▶ _Your objective_
The answer must consist only of the lines in the records below from the line with "Lys4 sits in" to the line with "## p.Ile13Met", both included, copied word for word with every picture left out.

▶ _Data records_

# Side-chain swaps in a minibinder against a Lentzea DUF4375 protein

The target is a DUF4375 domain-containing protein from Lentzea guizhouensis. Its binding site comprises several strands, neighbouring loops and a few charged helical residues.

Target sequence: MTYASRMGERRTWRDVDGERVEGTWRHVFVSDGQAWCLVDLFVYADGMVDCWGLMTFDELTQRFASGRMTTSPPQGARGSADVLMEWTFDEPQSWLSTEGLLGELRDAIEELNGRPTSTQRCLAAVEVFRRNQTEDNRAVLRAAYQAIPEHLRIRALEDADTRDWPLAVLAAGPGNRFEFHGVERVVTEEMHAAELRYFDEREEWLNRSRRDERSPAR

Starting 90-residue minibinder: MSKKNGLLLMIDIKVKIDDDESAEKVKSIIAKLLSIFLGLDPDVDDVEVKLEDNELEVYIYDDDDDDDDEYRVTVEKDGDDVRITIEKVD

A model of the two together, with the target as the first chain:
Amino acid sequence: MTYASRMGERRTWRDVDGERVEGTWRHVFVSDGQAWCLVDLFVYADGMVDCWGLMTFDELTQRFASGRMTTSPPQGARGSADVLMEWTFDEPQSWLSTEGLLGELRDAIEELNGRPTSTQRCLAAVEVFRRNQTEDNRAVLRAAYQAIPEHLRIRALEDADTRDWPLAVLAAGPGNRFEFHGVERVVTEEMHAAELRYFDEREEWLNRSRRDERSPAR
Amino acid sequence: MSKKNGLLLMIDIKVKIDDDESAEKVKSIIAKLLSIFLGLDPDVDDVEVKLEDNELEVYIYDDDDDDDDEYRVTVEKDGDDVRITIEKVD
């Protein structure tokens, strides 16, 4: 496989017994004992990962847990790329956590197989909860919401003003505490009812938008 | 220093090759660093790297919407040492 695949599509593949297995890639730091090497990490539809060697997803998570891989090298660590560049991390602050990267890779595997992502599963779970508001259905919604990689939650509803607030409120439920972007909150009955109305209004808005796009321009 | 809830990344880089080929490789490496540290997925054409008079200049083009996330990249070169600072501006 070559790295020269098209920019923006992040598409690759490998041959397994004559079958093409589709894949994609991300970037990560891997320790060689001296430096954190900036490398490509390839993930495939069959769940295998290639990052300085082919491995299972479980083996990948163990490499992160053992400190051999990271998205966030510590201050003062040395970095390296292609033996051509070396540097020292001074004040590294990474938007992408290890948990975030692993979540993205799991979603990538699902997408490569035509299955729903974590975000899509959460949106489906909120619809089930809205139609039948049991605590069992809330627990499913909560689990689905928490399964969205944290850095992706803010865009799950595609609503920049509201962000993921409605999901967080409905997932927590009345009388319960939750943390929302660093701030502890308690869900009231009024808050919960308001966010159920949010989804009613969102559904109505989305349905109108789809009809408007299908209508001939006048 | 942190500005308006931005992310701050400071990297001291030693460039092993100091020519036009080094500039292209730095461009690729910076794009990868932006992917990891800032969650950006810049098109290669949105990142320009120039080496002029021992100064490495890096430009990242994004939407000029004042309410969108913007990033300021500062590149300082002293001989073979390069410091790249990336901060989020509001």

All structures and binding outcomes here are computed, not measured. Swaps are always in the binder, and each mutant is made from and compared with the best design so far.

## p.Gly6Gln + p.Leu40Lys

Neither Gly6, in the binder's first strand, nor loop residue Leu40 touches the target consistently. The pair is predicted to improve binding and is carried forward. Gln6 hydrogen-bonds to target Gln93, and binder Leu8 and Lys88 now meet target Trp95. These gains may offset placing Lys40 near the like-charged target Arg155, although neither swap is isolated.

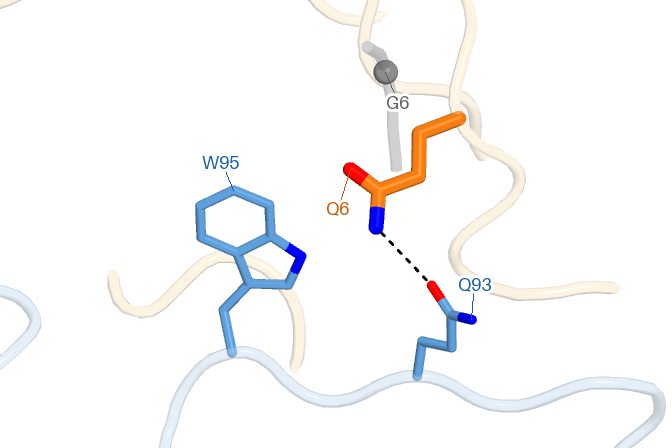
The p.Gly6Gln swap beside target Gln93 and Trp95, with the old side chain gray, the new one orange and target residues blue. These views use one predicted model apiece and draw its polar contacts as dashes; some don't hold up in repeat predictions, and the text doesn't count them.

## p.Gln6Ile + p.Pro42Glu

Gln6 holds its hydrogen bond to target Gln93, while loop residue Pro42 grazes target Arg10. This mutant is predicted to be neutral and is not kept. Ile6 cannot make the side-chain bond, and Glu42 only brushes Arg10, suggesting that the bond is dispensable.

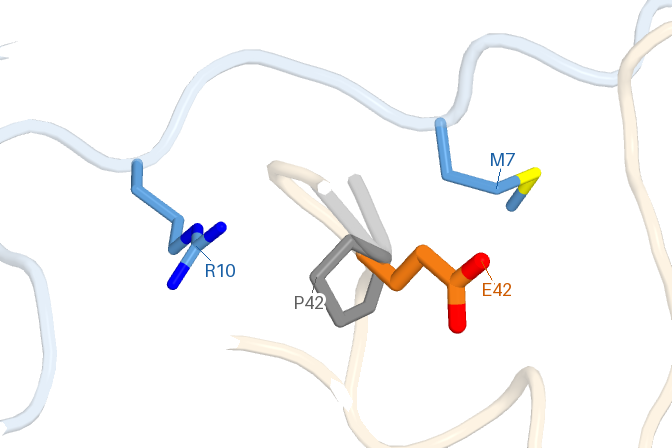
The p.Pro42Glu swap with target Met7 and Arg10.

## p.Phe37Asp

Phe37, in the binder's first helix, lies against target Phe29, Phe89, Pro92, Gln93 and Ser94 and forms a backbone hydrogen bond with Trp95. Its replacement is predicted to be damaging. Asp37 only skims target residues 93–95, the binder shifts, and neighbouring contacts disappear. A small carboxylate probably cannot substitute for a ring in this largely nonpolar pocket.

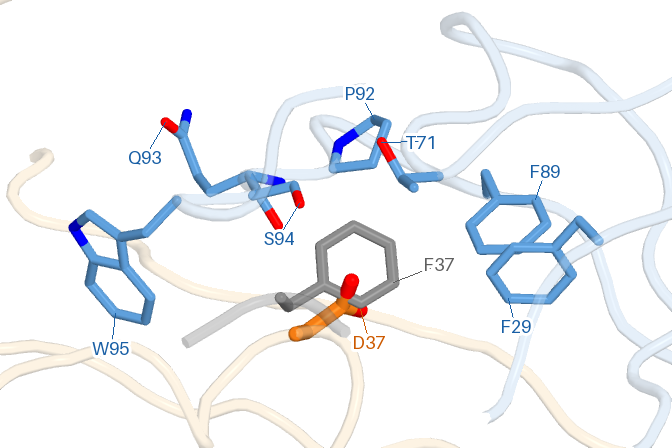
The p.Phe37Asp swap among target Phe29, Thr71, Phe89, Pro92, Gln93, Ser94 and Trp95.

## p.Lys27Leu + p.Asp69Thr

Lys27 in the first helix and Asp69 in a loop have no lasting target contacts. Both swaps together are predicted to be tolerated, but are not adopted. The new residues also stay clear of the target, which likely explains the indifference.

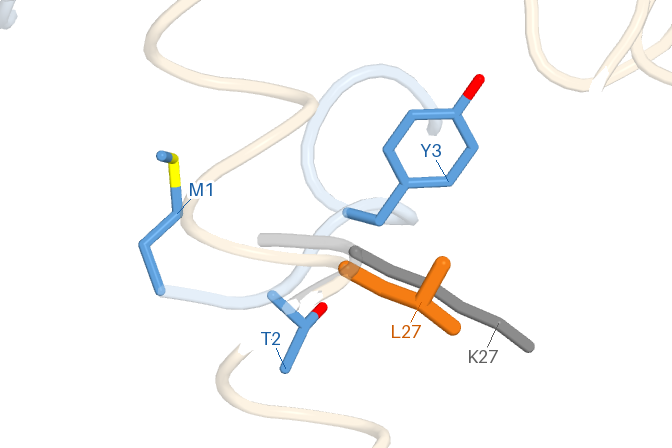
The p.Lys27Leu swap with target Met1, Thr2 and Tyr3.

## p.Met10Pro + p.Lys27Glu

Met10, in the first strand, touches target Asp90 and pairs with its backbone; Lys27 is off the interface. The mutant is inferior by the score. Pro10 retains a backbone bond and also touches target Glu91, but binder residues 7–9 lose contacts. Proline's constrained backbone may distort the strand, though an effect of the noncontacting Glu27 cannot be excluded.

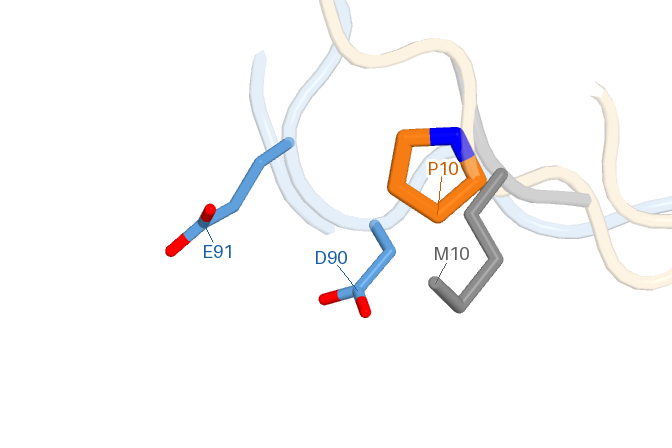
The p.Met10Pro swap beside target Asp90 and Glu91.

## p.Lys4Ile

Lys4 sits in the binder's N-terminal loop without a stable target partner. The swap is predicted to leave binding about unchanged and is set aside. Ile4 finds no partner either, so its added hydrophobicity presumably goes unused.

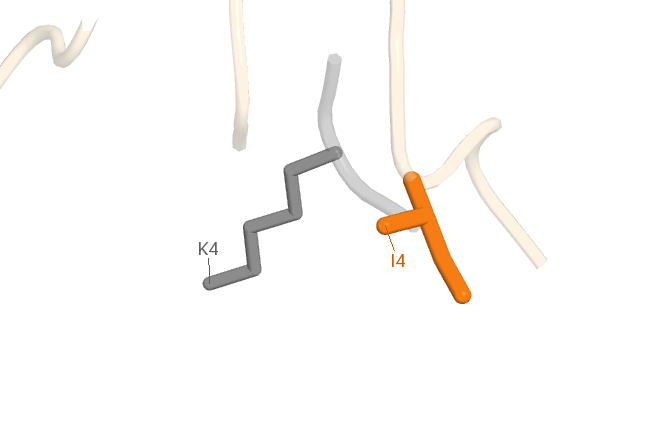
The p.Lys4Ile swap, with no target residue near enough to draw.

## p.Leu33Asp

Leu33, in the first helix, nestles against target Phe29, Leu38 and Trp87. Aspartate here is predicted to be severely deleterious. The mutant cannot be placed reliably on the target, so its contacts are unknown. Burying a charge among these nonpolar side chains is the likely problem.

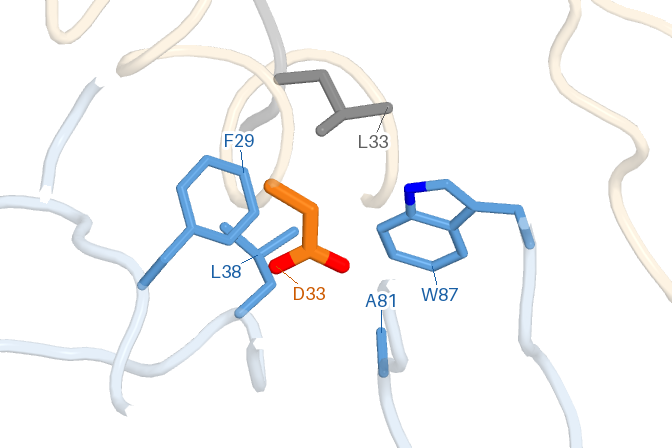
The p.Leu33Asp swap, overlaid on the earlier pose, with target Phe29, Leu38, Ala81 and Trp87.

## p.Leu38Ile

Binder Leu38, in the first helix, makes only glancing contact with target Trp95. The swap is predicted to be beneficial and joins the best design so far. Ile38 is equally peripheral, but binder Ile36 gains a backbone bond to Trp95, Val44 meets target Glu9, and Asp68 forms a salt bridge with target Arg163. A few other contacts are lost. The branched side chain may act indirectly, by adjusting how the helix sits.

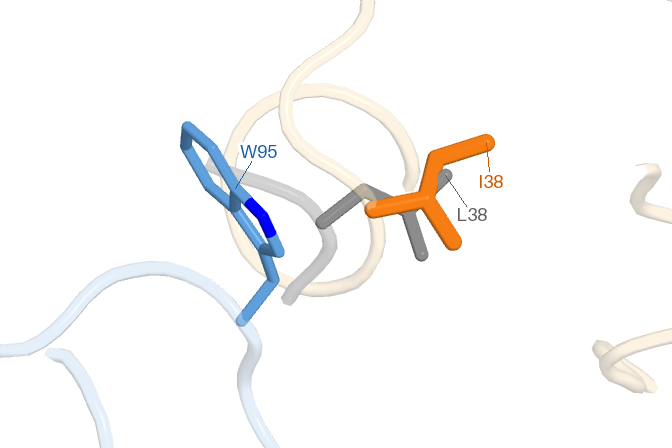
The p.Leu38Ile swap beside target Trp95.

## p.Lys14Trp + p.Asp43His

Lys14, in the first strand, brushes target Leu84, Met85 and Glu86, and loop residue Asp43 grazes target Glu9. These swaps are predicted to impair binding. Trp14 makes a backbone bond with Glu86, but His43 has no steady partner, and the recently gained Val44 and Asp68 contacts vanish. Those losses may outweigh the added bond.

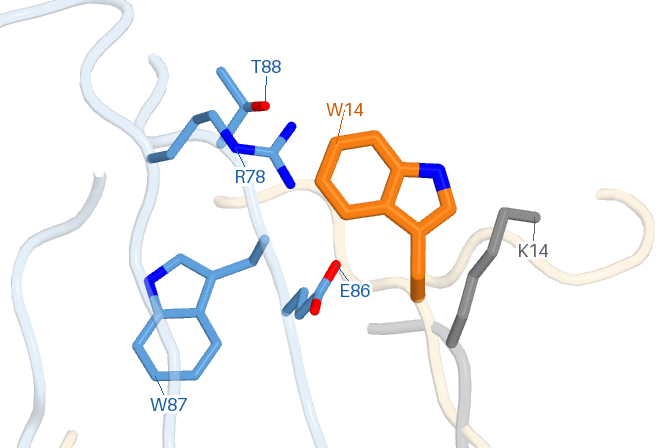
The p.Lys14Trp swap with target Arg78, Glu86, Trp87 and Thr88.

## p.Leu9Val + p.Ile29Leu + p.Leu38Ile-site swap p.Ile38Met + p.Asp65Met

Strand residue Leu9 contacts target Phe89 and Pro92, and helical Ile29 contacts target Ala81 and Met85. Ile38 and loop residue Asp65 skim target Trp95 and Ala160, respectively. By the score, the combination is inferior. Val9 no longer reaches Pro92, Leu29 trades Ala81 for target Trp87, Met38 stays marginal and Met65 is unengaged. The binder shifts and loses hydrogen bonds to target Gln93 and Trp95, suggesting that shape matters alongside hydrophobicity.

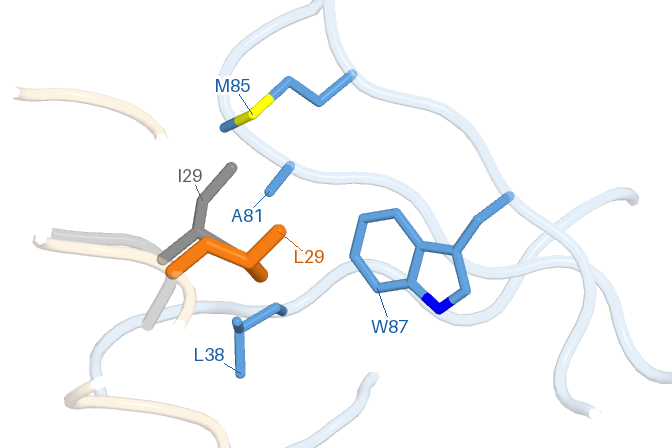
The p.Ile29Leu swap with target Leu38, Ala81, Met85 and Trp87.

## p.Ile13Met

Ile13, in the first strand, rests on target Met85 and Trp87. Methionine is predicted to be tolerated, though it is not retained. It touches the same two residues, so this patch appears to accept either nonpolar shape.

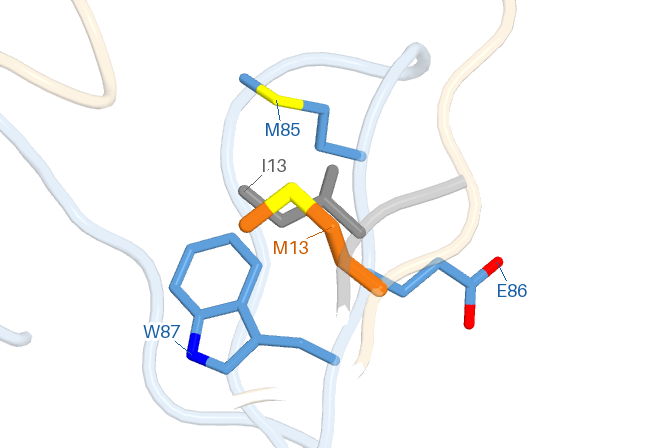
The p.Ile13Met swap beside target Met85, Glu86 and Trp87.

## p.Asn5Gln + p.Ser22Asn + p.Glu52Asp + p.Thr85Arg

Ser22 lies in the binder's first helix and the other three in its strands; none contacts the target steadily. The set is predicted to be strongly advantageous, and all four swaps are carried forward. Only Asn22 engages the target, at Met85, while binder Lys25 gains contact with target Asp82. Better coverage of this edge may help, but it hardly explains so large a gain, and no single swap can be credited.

▶ _Solution for this problem_
Lys4 sits in the binder's N-terminal loop without a stable target partner. The swap is predicted to leave binding about unchanged and is set aside. Ile4 finds no partner either, so its added hydrophobicity presumably goes unused.

The p.Lys4Ile swap, with no target residue near enough to draw.

## p.Leu33Asp

Leu33, in the first helix, nestles against target Phe29, Leu38 and Trp87. Aspartate here is predicted to be severely deleterious. The mutant cannot be placed reliably on the target, so its contacts are unknown. Burying a charge among these nonpolar side chains is the likely problem.

The p.Leu33Asp swap, overlaid on the earlier pose, with target Phe29, Leu38, Ala81 and Trp87.

## p.Leu38Ile

Binder Leu38, in the first helix, makes only glancing contact with target Trp95. The swap is predicted to be beneficial and joins the best design so far. Ile38 is equally peripheral, but binder Ile36 gains a backbone bond to Trp95, Val44 meets target Glu9, and Asp68 forms a salt bridge with target Arg163. A few other contacts are lost. The branched side chain may act indirectly, by adjusting how the helix sits.

The p.Leu38Ile swap beside target Trp95.

## p.Lys14Trp + p.Asp43His

Lys14, in the first strand, brushes target Leu84, Met85 and Glu86, and loop residue Asp43 grazes target Glu9. These swaps are predicted to impair binding. Trp14 makes a backbone bond with Glu86, but His43 has no steady partner, and the recently gained Val44 and Asp68 contacts vanish. Those losses may outweigh the added bond.

The p.Lys14Trp swap with target Arg78, Glu86, Trp87 and Thr88.

## p.Leu9Val + p.Ile29Leu + p.Leu38Ile-site swap p.Ile38Met + p.Asp65Met

Strand residue Leu9 contacts target Phe89 and Pro92, and helical Ile29 contacts target Ala81 and Met85. Ile38 and loop residue Asp65 skim target Trp95 and Ala160, respectively. By the score, the combination is inferior. Val9 no longer reaches Pro92, Leu29 trades Ala81 for target Trp87, Met38 stays marginal and Met65 is unengaged. The binder shifts and loses hydrogen bonds to target Gln93 and Trp95, suggesting that shape matters alongside hydrophobicity.

The p.Ile29Leu swap with target Leu38, Ala81, Met85 and Trp87.

## p.Ile13Met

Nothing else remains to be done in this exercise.